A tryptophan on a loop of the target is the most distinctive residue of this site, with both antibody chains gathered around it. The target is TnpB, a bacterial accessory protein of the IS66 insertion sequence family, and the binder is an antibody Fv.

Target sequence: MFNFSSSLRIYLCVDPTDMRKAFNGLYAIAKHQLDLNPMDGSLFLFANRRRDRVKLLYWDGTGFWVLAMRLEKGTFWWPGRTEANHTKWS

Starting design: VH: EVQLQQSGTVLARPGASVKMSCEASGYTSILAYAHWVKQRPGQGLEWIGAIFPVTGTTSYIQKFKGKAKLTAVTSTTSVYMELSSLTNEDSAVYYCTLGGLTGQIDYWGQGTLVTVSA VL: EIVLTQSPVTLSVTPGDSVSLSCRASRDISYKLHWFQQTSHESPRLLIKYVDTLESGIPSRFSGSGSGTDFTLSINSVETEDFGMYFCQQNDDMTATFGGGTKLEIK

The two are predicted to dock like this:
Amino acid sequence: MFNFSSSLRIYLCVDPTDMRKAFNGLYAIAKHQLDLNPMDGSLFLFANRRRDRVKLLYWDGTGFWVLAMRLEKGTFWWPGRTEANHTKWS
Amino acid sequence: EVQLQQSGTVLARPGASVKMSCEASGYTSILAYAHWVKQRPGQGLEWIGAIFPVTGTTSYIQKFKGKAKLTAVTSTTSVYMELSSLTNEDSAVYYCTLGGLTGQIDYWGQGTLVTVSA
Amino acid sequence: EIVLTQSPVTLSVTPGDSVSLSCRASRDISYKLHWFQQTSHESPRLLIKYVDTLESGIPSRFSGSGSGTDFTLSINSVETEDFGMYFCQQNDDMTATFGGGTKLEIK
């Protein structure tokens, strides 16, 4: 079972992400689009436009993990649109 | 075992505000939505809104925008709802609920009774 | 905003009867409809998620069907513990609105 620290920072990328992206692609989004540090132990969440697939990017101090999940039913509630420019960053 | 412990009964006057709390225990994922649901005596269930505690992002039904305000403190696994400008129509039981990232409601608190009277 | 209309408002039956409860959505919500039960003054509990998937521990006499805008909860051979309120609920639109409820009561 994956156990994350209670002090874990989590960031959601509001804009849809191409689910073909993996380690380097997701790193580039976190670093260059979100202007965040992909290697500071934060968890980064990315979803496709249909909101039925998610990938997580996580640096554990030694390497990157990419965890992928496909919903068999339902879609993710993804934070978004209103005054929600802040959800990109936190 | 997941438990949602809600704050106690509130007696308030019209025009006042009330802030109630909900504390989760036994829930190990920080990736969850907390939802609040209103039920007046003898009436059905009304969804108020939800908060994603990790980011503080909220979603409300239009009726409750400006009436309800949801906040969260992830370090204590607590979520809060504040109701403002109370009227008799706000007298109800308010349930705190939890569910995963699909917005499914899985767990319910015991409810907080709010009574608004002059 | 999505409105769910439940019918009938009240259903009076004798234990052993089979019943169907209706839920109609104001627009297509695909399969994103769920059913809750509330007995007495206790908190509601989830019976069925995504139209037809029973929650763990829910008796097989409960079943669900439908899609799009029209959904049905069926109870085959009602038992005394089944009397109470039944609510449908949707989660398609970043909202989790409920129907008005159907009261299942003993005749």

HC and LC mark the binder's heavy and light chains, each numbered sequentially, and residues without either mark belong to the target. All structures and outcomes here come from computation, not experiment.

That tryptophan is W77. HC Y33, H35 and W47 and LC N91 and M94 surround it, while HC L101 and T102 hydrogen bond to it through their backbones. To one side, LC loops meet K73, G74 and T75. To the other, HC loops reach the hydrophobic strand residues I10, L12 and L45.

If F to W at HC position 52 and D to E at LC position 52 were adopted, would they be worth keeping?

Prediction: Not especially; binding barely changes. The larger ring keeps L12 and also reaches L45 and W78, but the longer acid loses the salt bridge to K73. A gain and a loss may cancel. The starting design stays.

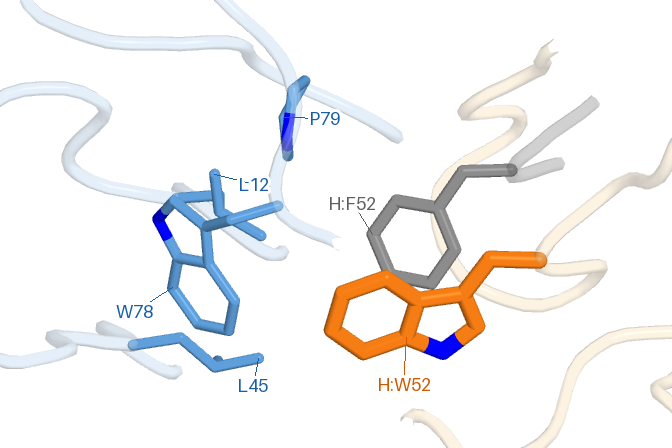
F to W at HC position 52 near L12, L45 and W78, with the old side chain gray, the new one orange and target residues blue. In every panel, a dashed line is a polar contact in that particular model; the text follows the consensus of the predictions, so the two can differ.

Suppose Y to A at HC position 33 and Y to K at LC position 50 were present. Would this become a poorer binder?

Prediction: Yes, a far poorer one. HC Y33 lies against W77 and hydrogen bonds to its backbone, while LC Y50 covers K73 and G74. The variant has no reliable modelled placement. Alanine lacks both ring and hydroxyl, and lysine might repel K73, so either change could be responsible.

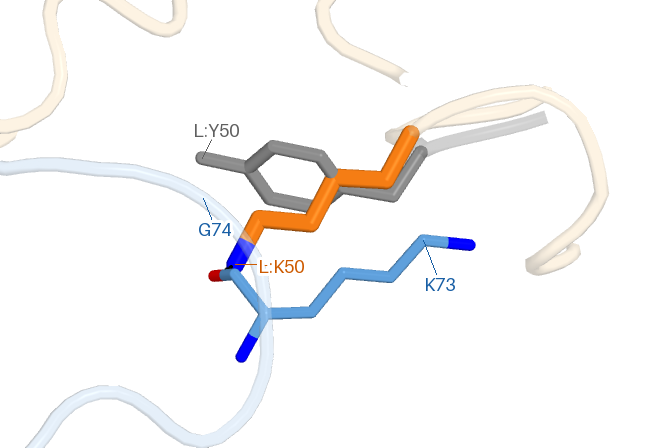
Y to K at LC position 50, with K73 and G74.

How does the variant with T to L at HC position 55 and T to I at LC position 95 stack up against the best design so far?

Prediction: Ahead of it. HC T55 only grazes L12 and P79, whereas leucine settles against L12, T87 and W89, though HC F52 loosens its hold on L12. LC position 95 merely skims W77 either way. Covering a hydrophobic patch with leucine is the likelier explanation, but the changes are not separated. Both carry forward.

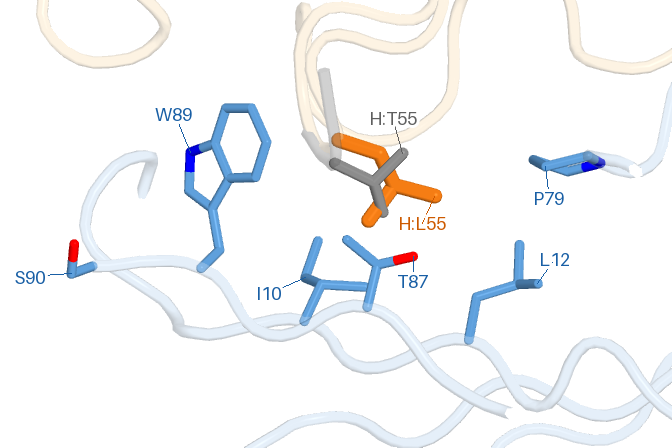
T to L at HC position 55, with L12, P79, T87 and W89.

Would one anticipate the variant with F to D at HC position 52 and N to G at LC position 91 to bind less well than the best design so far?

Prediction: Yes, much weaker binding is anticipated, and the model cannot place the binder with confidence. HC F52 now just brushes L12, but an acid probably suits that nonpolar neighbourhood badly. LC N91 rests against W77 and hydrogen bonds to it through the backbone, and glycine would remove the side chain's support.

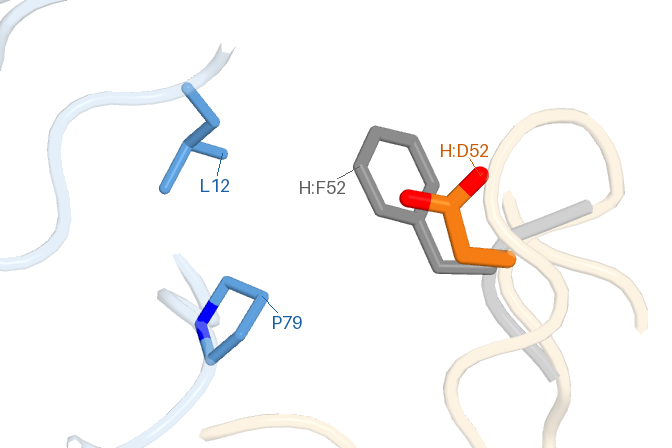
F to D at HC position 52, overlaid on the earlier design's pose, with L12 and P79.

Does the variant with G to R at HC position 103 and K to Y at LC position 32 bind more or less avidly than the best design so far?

********************

> What to do
Please report every line of the records above that contains the word "design".

> Answer to this exercise
Starting design: VH: EVQLQQSGTVLARPGASVKMSCEASGYTSILAYAHWVKQRPGQGLEWIGAIFPVTGTTSYIQKFKGKAKLTAVTSTTSVYMELSSLTNEDSAVYYCTLGGLTGQIDYWGQGTLVTVSA VL: EIVLTQSPVTLSVTPGDSVSLSCRASRDISYKLHWFQQTSHESPRLLIKYVDTLESGIPSRFSGSGSGTDFTLSINSVETEDFGMYFCQQNDDMTATFGGGTKLEIK
Prediction: Not especially; binding barely changes. The larger ring keeps L12 and also reaches L45 and W78, but the longer acid loses the salt bridge to K73. A gain and a loss may cancel. The starting design stays.
How does the variant with T to L at HC position 55 and T to I at LC position 95 stack up against the best design so far?
Would one anticipate the variant with F to D at HC position 52 and N to G at LC position 91 to bind less well than the best design so far?
F to D at HC position 52, overlaid on the earlier design's pose, with L12 and P79.
Does the variant with G to R at HC position 103 and K to Y at LC position 32 bind more or less avidly than the best design so far?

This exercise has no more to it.